Bien que mon père m'ait toujours poussée vers la sécurité de l'emploi et les responsabilités prestigieuses, mon for intérieur me criait depuis toujours que ma véritable vocation était ailleurs. Mon échec m'a tout simplement forcée à faire une introspection et à me connaître moi-même.
Il faut que je vous avoue que mon père est quelqu'un d'impressionnant. Il a du charisme, de la volonté, il parle fort. Il m'a donc fallu beaucoup de courage pour lui dire que je n'allais pas repasser l'ENA. Il m'a fallu encore plus de courage pour lui dire que je n'allais plus suivre son rêve. Mais je l'ai fait quand même et maintenant avec de la distance, je ne comprends même plus comment cela a pu me sembler aussi effrayant.

Vivre un échec peut faire sens

Vous voyez, l'échec peut faire sens ; il peut même transformer une vie. Plus l'épreuve est rude, plus l'apprentissage sera important. L'échec force à prendre de la hauteur et à mettre les choses en perspective. Cette expérience est inestimable.
Bien sûr, tout échec public nécessite du courage : le courage d'accepter le poids de la honte, le courage d'avouer que vous avez fait tout ce qui était en votre pouvoir pour accomplir une tâche, mais que cela n'a tout simplement pas fonctionné.
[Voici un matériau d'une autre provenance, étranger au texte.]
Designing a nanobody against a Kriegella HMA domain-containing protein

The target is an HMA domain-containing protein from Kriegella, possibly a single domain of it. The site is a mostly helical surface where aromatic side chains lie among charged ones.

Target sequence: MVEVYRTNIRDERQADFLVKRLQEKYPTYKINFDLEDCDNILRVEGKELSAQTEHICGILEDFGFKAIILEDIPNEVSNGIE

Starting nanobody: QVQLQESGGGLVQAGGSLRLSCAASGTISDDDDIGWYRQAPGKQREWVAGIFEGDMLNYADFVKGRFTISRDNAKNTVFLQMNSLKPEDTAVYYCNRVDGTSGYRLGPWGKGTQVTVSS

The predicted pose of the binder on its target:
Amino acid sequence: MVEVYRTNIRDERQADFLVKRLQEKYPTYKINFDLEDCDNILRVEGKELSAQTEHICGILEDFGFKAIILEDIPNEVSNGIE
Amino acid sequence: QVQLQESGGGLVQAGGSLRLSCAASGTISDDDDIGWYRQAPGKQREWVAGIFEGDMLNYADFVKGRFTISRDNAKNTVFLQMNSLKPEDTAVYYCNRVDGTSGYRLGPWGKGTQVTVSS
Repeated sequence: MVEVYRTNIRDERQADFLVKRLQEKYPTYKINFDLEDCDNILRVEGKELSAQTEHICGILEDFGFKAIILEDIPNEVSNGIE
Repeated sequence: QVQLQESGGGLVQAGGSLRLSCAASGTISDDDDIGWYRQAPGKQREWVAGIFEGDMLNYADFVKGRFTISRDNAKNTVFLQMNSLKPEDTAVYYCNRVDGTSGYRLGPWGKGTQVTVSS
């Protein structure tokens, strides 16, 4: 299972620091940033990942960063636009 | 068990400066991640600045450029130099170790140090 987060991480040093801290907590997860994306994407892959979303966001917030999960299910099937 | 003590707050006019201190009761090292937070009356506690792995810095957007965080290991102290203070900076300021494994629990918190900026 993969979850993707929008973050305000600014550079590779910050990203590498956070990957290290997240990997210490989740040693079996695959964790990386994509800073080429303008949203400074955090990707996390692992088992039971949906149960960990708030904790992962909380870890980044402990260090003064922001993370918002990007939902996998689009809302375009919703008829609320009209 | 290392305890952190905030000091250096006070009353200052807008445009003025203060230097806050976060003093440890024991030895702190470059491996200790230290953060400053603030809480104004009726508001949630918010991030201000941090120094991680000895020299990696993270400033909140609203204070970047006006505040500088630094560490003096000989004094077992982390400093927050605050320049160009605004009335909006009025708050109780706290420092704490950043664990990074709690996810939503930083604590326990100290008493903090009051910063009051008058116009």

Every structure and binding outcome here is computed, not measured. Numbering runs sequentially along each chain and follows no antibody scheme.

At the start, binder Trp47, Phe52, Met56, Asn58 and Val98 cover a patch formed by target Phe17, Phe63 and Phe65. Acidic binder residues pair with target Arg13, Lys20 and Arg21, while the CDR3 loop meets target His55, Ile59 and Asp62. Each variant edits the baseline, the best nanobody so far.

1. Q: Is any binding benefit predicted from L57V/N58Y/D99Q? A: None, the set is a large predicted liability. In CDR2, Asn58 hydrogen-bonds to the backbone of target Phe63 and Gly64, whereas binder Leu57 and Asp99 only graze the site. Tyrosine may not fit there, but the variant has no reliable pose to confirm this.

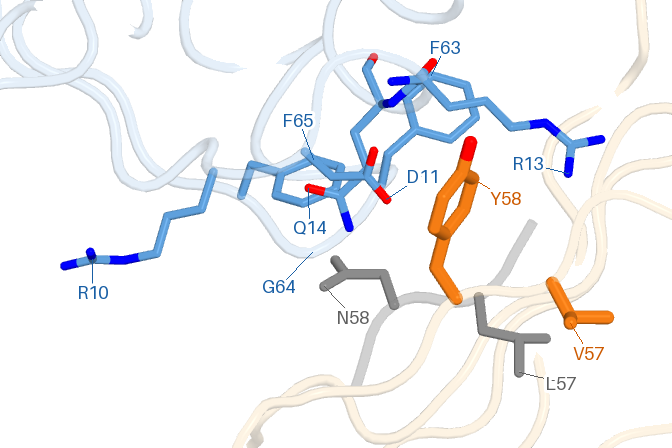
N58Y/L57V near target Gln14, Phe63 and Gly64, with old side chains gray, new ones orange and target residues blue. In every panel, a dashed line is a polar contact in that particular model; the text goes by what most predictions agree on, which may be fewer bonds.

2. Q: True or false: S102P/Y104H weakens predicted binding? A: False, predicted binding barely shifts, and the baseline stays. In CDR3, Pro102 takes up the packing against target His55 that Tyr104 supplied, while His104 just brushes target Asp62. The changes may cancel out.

Il n'y a pas d'excuses. Vous venez d'échouer. Point barre.
N'oubliez jamais que cet échec est en fait un excellent indicateur : il signifie simplement que vous avez pris un risque. Et dans un pays où ce mot a une connotation trop souvent péjorative, vous pouvez être fier de lui donner un nouveau sens positif. Parce que pour moi, ne prendre aucun risque ce n'est pas être précautionneux, ce n'est pas être fin stratège. Pour moi, ne prendre aucun risque n'est qu'une forme de lâcheté.
Echouer, c'est prouver que vous n'êtes pas un lâche.